この文は真です、偽です、みたいな文章を読んでいたら、嘘について何か読みたくなり、『嘘解きレトリック』というマンガを再読し始めた。人の嘘が、鈍い金属音のように聞こえる少女が主人公の話。自分の能力が、気持ち悪がられる、人の迷惑になるとしか思ってなかった彼女が、村を出て、理解のある人たちに出会って変わっていく。嘘って、ああ、こういう面もあるのね、なるほどねーとか思っていると、案外哲学者も、日常生活で「〇〇って、××かも」と直感的に思いつき、それを証明せねばならず、証明するには言葉や数学などを使うしかなく、なんかゴリゴリ硬くならざるを得なかったのもしれないと思ったりした。それは自分の考えを証明したい、誇示したい動機のものもあったかもしれないし、単にライバルを打ち負かしたいとか、学問や世界に少しでも貢献したいとかだったかもしれない。
『あたらしいともだち』という、『ひらやすみ』の作家さんが帯を書いているマンガの短編集の中に、あるマンガが好きな少女のこんなセリフがあった。
このマンガがはじめから特別だったんじゃなくて
私がまりちゃんと出会った日に
偶然同じ光に照らされてそこにあっただけで
私たちが特別な友達になるのと一緒に
このマンガも少しずつ特別になっていった
まりちゃんの顔も声だって
はじめは全然とくべつじゃなかった
そうか
そうだとしたら
見慣れないこの街にも
いつか自分にとって大切になりうるものは
今日の日差しの中に
充満しているのかもしれない
今年度最後のチュートリアルで、指導教官に「来年度学ぶ批評理論を自分で選びなさい、例えば『脱構築』、『マルクス主義』、『フェミニズム』、『クィア』などの中から」と言われた。

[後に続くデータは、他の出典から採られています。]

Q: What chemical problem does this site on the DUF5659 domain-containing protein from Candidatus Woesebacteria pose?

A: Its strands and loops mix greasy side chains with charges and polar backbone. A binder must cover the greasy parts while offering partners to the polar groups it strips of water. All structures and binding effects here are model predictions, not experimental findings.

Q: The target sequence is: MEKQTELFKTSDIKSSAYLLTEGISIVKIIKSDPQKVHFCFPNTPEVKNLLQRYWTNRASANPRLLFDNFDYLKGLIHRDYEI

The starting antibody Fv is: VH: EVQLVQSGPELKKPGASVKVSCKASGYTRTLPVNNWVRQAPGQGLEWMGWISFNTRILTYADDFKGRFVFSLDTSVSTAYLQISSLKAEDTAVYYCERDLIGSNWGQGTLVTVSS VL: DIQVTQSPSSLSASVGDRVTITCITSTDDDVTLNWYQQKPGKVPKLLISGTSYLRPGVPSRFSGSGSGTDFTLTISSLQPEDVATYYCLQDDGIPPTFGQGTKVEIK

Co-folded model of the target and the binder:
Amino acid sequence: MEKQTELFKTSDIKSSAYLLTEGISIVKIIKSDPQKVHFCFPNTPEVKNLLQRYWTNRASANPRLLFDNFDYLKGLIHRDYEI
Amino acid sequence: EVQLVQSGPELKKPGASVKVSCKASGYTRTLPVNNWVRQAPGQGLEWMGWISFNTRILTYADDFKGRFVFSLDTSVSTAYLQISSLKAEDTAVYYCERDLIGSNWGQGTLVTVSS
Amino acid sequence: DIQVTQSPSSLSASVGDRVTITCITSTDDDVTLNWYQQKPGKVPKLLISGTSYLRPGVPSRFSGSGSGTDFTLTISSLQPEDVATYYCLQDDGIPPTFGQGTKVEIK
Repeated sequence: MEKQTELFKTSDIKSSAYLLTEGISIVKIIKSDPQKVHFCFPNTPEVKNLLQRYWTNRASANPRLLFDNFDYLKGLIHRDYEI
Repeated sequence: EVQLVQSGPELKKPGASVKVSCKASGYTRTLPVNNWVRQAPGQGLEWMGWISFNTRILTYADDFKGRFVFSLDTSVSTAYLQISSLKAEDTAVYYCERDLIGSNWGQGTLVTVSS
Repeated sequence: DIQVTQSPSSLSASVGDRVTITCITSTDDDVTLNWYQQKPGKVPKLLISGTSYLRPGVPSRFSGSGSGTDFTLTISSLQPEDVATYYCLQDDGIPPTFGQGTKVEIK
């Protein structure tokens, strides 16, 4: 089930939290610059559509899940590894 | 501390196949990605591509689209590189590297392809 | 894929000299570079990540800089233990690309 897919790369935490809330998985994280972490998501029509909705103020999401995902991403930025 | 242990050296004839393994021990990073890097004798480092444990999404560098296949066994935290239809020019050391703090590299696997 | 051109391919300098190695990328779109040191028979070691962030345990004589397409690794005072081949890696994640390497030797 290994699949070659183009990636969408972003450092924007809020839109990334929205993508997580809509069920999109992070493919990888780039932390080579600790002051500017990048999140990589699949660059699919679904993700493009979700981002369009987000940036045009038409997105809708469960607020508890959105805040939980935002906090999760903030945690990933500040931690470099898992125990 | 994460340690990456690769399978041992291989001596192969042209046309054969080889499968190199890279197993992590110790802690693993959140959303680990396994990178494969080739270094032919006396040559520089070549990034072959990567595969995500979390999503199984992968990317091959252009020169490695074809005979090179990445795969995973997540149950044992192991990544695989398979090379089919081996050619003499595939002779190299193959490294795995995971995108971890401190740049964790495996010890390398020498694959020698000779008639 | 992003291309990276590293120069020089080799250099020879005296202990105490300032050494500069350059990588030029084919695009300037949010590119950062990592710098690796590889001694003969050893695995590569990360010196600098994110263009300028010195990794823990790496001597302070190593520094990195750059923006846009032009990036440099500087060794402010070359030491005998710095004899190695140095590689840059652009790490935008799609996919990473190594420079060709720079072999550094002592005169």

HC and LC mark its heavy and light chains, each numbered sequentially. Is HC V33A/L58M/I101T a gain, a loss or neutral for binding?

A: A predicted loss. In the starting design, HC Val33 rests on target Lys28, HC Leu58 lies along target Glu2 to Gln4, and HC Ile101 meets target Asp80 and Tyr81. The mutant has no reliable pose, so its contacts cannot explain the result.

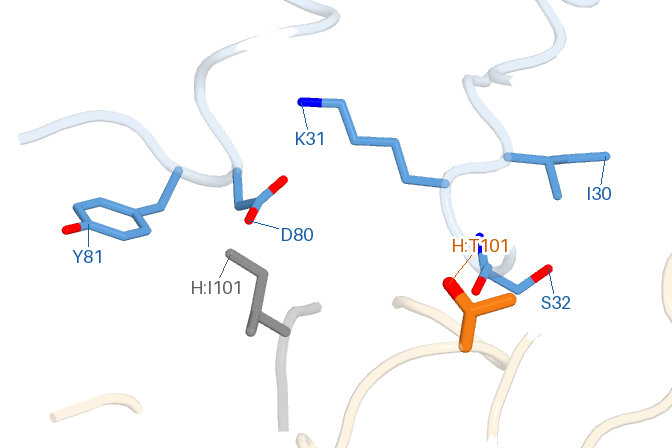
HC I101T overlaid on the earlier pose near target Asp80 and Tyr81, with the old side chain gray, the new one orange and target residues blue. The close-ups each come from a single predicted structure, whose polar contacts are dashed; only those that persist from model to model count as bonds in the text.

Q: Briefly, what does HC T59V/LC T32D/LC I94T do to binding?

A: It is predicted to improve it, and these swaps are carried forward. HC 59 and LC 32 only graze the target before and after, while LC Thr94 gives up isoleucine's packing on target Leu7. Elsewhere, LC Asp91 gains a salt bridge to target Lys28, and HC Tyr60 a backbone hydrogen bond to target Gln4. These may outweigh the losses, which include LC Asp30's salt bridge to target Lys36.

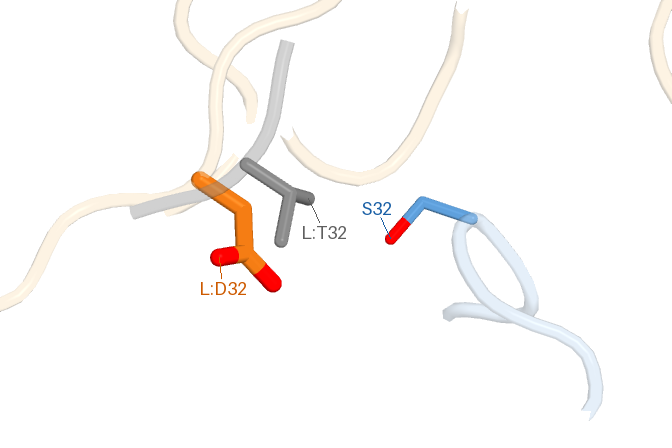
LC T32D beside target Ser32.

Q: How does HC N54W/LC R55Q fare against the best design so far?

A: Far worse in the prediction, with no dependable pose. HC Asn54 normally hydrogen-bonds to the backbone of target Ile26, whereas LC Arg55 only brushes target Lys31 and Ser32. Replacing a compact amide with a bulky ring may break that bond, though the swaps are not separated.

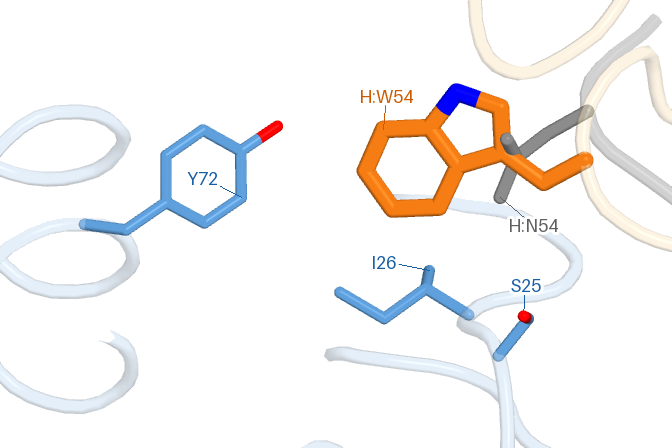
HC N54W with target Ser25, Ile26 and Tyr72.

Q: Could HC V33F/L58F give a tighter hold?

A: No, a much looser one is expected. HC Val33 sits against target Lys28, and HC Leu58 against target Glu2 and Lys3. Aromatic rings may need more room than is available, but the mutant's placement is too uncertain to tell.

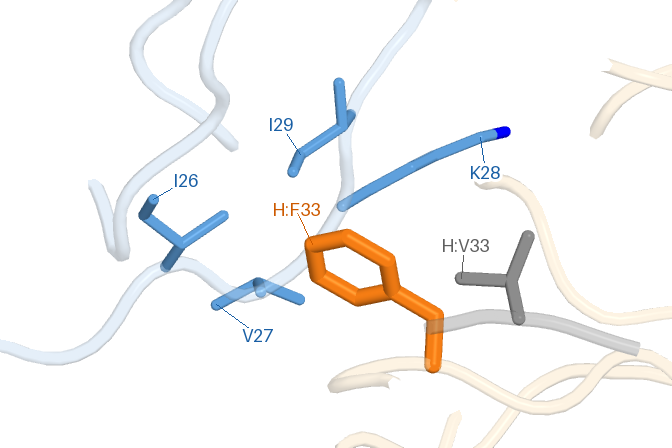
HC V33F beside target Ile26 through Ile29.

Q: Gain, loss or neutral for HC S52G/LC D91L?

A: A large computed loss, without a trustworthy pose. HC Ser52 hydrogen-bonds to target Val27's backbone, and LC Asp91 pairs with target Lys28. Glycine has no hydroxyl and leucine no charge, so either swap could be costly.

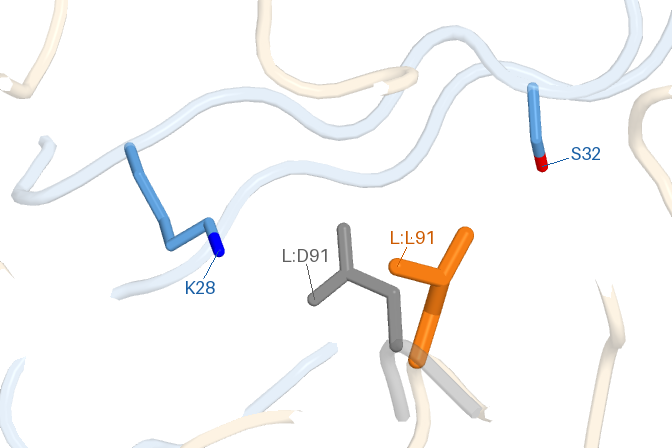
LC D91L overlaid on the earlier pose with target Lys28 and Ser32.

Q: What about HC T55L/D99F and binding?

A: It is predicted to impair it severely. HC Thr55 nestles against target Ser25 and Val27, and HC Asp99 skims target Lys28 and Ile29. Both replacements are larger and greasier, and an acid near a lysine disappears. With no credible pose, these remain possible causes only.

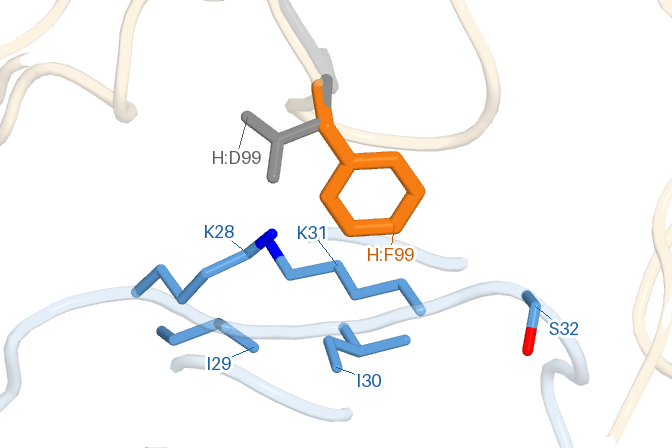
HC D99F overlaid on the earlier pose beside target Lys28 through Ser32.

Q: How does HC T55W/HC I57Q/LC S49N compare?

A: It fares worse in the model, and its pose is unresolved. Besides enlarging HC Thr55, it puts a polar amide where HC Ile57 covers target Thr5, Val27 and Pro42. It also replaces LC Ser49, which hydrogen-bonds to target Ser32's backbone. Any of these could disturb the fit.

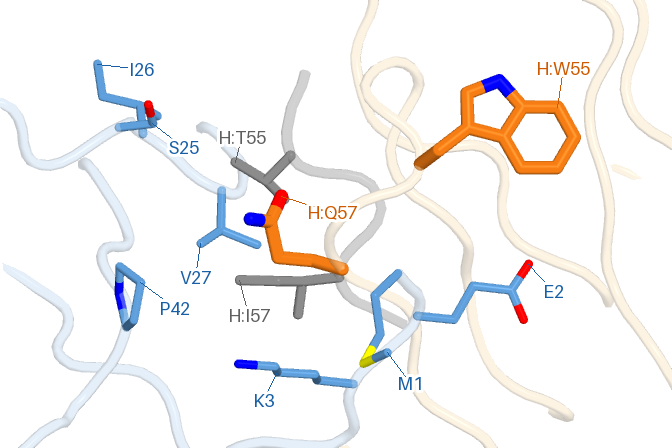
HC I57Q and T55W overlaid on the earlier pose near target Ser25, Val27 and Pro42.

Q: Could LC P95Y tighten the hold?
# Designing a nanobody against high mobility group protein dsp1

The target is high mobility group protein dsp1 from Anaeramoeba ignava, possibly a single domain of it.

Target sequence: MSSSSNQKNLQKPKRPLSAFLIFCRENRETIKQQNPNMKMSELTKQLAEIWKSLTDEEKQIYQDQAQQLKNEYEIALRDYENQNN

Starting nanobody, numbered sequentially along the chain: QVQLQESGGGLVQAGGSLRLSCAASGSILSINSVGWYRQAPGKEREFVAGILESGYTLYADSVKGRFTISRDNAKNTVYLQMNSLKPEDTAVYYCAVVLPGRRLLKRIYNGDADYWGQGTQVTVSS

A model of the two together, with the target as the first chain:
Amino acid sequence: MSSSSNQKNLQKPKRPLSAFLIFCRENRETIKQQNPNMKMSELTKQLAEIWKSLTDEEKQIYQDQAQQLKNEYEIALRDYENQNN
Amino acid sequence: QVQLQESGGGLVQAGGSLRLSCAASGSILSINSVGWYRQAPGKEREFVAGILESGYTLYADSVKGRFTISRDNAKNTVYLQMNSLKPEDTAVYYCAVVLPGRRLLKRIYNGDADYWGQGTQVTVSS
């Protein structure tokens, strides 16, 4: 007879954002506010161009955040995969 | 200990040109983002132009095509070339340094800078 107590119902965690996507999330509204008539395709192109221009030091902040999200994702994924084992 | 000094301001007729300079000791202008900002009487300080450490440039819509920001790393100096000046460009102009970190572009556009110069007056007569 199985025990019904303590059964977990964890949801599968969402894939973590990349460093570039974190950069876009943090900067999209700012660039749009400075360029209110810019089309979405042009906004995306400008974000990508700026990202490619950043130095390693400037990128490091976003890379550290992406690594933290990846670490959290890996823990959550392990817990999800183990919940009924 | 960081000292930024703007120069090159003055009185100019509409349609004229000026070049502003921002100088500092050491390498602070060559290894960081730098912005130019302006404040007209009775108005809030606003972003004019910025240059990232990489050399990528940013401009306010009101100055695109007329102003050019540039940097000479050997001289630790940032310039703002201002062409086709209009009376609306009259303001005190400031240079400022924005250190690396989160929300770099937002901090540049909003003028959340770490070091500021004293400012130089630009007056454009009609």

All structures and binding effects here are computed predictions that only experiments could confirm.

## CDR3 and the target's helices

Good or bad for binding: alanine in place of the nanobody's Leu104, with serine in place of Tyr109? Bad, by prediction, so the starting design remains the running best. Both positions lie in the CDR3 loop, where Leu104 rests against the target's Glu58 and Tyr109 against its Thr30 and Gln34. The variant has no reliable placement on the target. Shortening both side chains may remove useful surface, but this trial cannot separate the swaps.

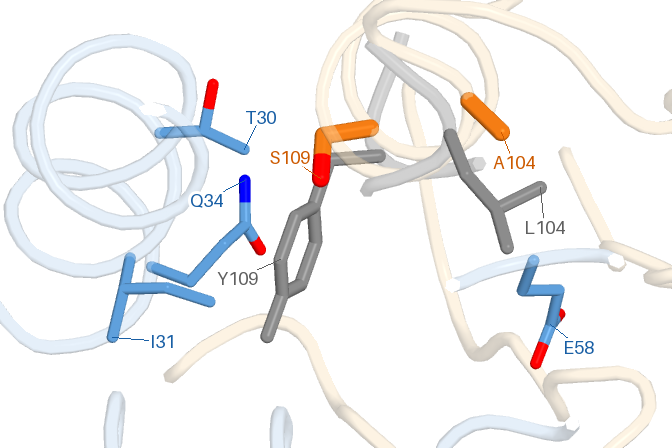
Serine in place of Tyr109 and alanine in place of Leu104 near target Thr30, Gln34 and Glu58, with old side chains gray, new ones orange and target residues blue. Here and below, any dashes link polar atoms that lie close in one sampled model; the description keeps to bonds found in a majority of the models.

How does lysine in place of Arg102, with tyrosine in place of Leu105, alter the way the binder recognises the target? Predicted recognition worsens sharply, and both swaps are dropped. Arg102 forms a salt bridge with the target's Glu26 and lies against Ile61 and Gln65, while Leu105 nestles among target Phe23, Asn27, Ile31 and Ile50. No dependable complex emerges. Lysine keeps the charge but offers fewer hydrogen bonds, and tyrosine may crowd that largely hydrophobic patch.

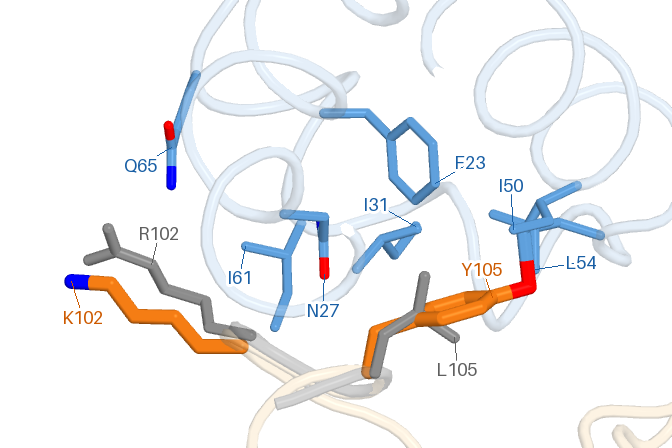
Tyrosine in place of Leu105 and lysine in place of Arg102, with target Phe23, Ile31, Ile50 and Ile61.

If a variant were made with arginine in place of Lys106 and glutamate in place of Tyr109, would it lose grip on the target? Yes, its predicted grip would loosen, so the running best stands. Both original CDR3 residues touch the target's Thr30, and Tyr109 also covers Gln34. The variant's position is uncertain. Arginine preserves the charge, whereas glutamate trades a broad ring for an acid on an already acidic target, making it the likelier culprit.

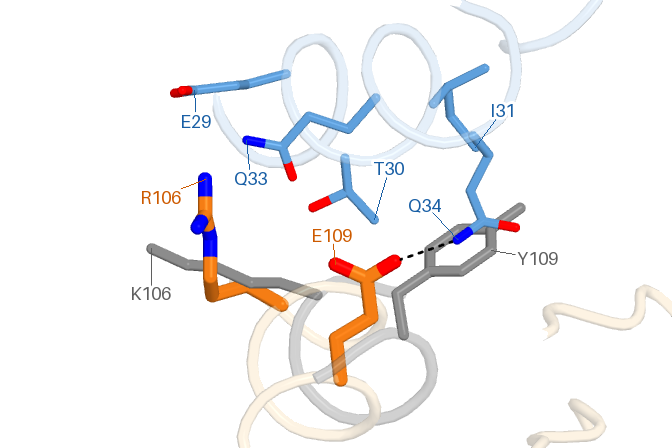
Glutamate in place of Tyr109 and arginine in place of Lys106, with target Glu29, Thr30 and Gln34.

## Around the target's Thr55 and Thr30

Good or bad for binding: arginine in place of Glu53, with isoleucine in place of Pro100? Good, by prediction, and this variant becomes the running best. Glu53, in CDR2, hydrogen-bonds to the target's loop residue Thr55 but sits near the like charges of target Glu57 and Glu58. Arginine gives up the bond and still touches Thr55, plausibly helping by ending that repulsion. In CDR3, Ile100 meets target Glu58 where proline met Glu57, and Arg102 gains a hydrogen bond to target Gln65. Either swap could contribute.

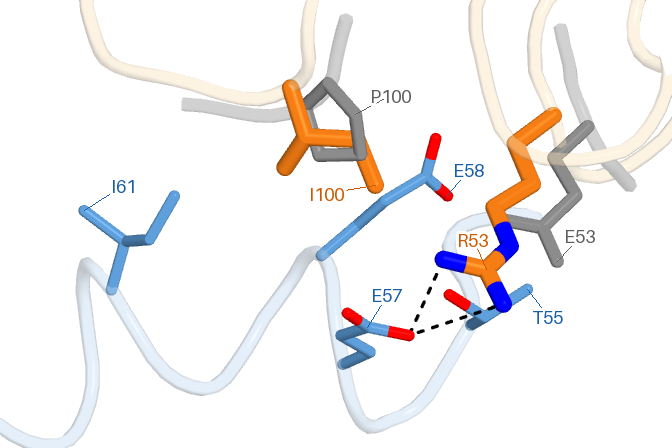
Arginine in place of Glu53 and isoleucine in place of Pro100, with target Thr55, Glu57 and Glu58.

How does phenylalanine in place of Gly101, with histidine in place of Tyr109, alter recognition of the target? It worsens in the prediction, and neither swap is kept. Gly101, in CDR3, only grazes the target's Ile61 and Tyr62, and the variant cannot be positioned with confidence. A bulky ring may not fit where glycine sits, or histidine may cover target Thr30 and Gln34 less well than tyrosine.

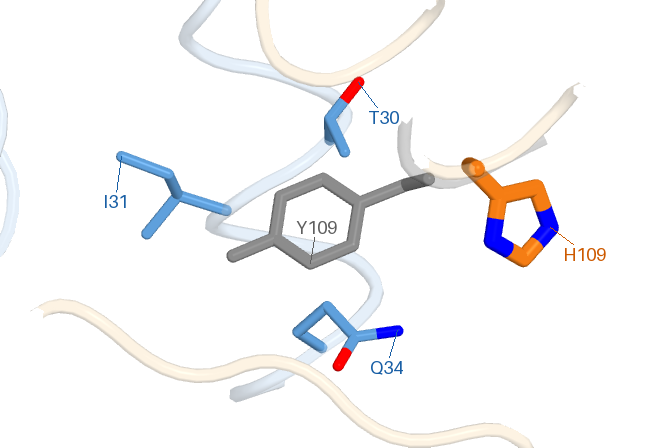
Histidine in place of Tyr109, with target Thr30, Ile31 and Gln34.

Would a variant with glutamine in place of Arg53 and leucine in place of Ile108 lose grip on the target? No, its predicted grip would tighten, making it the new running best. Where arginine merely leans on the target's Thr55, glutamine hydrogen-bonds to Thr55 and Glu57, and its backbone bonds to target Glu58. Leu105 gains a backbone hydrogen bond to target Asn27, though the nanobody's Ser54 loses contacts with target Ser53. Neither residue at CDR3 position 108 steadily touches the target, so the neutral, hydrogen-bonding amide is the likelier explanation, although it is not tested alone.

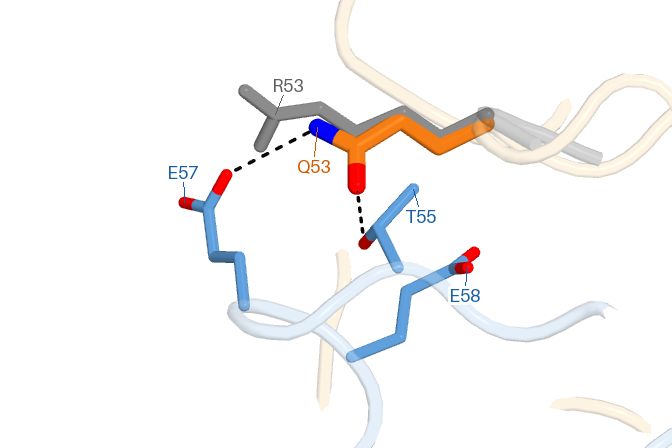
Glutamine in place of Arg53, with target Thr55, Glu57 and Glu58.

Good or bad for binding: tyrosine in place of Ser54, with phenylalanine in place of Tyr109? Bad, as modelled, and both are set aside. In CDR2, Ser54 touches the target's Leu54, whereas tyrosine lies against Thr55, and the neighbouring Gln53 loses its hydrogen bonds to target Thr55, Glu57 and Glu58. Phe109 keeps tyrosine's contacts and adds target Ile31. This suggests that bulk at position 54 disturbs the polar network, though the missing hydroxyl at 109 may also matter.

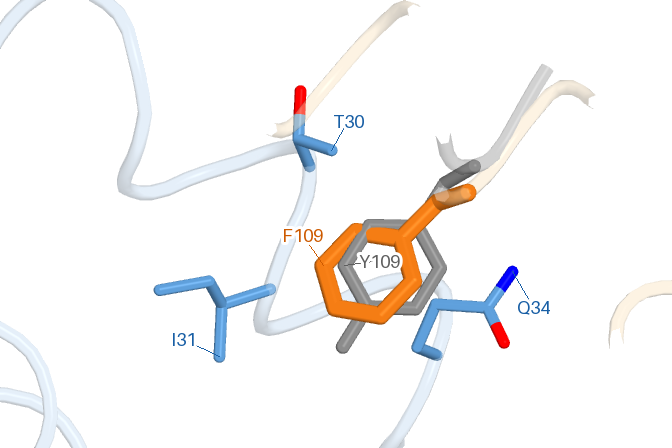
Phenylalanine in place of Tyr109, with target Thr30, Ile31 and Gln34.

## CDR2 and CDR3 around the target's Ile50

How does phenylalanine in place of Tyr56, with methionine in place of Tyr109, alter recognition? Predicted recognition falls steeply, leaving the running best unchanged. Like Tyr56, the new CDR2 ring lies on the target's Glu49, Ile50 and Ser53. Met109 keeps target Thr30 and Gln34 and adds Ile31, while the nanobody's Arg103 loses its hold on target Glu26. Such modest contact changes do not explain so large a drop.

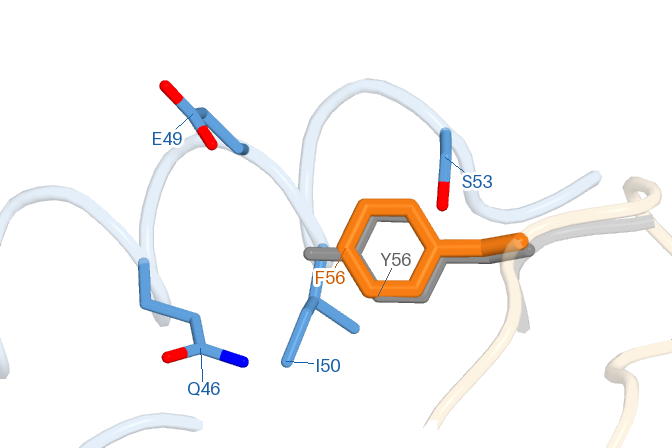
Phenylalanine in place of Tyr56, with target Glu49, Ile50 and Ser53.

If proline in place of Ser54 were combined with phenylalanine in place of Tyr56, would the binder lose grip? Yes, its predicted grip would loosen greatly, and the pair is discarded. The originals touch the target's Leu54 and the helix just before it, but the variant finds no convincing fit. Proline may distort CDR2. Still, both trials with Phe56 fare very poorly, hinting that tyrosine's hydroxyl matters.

何にしようかな、ぜんぶ難しそうじゃん、と思いつつ、軽く調べ、たぶん脱構築理論を先に学ぶと、その子供や孫としての他の理論を学べそうな気がした。論理的、実利的な理由。そのあと、デリダの概要を探ってみると、あれ、私この人の言葉を知らないだけで、ふだん、わりに脱構築的にものを見ている気がするぞ、私は彼のように二項対立を壊して終わりじゃなくて、そのあとに何かしら修復をするような志向性があるように思うけど。そんなことを思っていたら、デリダがカミュを読み込んでいたと出てきた。出てきちゃった。デリダさん!私もカミュ、よく読むの!となり、頭と心の意見が一致し、デリダにすることにした。指導教官は最初の選択こそ「自分で選べ」と言ったけど、私がデリダにしますと言ったら、「じゃあ他のも学ぼう」と、前日に私に例示した理論と、プラス、ポストコロニアリズムの計画を渡してくれた。結局ぜんぶやるんじゃん、なんだけど、「デリダさん!!」と偶然思えて、そこから始められるのはなんかいい。きっと難しいんだろうな。でも、いつか、私にとって大切なもののひとつになってるといい。